» Data for review:
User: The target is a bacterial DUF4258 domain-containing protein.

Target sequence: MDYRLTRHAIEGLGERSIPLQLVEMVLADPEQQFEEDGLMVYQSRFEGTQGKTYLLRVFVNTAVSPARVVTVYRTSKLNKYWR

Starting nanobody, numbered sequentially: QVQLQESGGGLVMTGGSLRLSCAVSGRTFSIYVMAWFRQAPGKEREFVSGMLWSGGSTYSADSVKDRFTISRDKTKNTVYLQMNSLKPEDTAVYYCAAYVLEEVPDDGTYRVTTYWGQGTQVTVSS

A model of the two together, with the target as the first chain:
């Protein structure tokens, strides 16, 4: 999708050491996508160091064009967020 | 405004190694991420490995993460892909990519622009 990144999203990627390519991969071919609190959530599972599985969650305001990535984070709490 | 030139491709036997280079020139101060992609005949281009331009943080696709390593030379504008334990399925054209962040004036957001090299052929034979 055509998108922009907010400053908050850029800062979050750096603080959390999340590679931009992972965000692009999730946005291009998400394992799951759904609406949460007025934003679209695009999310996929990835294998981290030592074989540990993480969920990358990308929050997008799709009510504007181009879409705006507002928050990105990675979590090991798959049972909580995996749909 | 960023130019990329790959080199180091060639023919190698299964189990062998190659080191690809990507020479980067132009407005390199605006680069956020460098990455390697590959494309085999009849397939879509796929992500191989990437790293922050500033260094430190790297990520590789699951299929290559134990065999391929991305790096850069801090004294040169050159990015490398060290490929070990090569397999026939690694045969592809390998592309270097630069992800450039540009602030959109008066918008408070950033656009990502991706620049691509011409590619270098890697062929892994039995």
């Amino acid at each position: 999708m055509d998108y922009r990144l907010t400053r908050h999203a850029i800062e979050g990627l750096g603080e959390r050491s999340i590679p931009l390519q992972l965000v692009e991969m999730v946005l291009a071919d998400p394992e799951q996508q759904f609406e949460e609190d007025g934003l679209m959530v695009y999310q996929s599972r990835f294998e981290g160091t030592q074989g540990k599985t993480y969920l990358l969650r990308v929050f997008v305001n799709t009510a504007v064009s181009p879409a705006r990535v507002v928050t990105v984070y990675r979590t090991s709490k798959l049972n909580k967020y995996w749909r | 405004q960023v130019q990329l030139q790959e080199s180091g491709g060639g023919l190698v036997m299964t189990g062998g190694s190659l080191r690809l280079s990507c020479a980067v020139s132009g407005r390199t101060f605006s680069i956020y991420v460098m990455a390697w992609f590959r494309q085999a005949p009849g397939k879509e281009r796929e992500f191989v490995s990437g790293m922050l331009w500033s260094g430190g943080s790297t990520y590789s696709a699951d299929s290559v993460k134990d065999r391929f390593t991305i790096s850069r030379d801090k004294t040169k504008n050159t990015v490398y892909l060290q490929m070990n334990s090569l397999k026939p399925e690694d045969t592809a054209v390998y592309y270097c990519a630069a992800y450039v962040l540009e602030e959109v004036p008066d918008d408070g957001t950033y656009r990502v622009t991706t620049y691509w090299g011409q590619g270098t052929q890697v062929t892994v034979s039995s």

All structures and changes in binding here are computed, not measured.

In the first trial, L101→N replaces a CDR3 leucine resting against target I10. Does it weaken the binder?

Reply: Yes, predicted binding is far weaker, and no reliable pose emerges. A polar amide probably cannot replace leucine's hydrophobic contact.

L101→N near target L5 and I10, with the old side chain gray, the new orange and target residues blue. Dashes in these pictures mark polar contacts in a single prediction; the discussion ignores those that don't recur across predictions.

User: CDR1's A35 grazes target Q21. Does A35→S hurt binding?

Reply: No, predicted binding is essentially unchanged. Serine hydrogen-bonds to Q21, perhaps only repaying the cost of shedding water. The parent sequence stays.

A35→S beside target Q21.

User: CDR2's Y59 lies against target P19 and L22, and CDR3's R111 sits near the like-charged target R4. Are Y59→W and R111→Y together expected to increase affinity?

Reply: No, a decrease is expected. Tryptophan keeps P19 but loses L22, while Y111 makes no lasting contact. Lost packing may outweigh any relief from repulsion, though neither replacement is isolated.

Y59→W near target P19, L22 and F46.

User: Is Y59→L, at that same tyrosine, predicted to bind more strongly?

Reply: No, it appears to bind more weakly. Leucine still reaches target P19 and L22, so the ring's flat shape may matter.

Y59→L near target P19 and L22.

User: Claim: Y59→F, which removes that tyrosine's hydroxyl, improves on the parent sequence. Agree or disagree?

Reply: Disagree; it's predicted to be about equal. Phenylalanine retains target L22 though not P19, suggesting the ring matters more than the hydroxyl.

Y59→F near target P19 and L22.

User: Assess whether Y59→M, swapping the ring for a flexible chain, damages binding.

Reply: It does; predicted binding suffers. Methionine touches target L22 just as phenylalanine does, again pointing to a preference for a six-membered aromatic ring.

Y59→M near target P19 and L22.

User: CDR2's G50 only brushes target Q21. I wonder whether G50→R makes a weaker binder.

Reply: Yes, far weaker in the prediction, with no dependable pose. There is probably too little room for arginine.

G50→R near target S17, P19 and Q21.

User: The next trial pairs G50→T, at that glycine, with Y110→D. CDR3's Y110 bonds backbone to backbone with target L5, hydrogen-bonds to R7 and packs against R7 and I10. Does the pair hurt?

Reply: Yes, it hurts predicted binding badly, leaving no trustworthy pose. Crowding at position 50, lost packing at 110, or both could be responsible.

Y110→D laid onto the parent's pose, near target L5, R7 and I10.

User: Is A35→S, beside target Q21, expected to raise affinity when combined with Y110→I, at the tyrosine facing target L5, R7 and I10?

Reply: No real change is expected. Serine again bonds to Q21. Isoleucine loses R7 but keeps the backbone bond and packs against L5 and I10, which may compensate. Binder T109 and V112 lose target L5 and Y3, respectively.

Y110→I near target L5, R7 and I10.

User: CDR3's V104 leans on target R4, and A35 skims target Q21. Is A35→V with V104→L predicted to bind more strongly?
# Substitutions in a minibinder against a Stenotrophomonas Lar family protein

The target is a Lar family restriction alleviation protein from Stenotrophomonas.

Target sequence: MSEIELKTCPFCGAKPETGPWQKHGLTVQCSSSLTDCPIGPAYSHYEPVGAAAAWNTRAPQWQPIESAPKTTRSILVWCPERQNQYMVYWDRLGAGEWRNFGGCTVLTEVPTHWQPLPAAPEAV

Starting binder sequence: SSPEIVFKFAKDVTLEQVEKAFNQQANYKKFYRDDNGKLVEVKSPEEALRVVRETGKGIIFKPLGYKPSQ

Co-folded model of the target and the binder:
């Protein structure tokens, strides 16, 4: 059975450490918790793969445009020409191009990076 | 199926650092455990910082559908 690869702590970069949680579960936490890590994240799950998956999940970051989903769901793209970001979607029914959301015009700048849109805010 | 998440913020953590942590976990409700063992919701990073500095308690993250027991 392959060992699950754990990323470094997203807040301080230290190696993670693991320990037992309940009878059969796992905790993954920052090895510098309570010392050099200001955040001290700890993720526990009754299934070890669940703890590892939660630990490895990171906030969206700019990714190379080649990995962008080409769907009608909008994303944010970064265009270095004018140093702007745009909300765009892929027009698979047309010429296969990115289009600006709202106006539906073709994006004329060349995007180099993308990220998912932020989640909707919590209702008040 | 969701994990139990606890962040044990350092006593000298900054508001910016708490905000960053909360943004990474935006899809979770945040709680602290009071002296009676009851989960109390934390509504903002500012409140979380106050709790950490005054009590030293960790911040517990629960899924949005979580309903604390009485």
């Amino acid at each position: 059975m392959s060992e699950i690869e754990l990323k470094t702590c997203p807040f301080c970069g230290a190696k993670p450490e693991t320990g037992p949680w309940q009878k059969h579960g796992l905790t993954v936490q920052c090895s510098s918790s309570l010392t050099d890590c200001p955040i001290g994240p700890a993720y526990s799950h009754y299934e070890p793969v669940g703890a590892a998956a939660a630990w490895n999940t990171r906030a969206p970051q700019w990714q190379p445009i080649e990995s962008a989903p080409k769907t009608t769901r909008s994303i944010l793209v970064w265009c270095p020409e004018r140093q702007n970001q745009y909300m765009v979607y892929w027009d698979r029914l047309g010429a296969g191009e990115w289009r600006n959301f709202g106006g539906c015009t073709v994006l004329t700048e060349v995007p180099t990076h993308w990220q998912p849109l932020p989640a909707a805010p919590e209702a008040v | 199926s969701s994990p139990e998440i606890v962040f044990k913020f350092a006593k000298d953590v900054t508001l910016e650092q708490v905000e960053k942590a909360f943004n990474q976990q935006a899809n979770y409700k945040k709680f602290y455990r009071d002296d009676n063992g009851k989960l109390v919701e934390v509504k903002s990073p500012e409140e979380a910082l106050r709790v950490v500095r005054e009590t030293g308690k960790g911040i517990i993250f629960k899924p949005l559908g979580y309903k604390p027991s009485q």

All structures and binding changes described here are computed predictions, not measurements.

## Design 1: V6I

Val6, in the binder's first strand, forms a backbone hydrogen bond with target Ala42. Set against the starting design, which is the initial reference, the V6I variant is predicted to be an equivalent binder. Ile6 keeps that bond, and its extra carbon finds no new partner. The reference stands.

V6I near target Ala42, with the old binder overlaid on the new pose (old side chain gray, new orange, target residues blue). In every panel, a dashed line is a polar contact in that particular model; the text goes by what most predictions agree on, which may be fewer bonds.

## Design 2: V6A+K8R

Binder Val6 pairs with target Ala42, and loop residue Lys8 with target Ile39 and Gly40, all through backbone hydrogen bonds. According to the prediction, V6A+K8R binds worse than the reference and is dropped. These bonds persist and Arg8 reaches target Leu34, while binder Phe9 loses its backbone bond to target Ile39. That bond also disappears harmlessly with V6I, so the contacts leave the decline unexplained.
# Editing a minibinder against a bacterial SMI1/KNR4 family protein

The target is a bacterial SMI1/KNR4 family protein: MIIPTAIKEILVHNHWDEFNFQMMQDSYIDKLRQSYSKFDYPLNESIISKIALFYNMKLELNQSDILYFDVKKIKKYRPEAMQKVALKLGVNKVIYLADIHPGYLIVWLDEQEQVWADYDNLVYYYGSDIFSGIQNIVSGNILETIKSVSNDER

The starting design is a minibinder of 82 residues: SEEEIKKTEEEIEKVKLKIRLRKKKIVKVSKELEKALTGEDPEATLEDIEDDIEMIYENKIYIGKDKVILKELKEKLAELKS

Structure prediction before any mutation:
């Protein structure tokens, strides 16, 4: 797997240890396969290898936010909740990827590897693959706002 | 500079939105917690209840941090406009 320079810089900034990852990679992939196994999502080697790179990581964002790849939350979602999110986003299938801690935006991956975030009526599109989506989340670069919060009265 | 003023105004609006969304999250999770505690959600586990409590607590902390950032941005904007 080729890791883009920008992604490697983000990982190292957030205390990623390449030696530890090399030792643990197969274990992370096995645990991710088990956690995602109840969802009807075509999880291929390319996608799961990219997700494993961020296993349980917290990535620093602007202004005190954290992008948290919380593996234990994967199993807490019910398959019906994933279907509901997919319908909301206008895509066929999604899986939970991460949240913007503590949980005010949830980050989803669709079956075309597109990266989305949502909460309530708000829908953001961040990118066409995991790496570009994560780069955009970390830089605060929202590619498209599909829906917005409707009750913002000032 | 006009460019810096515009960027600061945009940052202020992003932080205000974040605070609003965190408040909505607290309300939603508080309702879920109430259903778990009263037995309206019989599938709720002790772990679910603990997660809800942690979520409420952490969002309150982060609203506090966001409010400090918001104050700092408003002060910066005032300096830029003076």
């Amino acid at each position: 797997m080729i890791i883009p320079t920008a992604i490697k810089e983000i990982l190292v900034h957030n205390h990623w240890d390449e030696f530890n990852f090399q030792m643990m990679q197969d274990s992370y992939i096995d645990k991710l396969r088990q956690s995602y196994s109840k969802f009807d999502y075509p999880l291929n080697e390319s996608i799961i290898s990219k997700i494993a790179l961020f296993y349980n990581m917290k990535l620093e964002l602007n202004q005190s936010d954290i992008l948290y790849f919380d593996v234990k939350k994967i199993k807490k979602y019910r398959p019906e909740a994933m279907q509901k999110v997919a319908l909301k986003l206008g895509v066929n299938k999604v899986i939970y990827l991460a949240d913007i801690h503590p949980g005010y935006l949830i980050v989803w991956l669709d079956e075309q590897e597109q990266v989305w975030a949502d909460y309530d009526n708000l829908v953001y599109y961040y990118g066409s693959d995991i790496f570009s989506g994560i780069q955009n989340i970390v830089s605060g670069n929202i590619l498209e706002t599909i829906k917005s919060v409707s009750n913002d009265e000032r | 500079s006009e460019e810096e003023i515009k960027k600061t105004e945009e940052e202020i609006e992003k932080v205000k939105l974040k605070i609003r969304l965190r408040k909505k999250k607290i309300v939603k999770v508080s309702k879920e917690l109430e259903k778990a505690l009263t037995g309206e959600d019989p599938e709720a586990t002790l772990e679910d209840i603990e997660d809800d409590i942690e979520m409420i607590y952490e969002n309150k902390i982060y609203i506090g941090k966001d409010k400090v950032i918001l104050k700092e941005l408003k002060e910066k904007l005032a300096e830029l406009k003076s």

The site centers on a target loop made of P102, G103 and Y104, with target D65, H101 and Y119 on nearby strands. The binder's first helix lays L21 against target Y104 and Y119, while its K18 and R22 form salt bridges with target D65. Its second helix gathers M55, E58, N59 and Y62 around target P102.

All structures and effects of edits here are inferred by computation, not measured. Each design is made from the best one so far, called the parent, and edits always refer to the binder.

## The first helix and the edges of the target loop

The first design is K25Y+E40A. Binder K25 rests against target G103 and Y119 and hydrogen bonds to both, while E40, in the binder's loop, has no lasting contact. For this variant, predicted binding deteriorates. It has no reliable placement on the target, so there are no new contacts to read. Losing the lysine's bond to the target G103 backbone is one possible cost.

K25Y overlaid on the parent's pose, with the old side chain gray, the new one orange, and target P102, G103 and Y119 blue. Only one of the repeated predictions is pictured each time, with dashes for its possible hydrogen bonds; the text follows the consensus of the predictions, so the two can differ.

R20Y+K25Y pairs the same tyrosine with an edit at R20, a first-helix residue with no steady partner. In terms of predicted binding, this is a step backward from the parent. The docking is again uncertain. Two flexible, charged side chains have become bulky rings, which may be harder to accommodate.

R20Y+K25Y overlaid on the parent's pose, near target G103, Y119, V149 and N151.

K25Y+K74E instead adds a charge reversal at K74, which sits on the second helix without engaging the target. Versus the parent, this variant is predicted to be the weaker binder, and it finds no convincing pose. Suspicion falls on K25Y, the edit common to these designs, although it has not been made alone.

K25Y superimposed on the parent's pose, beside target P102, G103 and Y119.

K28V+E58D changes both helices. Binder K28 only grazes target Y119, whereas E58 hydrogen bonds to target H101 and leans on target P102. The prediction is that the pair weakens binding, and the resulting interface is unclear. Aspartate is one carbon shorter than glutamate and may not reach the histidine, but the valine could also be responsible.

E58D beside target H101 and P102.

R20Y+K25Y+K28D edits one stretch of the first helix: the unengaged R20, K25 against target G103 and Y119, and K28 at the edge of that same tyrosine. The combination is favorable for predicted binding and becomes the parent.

» Work required:
Each line from the top of the records through the one with "A model of the" should be returned exactly. Leave out everything else.

» Expected answer:
User: The target is a bacterial DUF4258 domain-containing protein.

Target sequence: MDYRLTRHAIEGLGERSIPLQLVEMVLADPEQQFEEDGLMVYQSRFEGTQGKTYLLRVFVNTAVSPARVVTVYRTSKLNKYWR

Starting nanobody, numbered sequentially: QVQLQESGGGLVMTGGSLRLSCAVSGRTFSIYVMAWFRQAPGKEREFVSGMLWSGGSTYSADSVKDRFTISRDKTKNTVYLQMNSLKPEDTAVYYCAAYVLEEVPDDGTYRVTTYWGQGTQVTVSS

A model of the two together, with the target as the first chain:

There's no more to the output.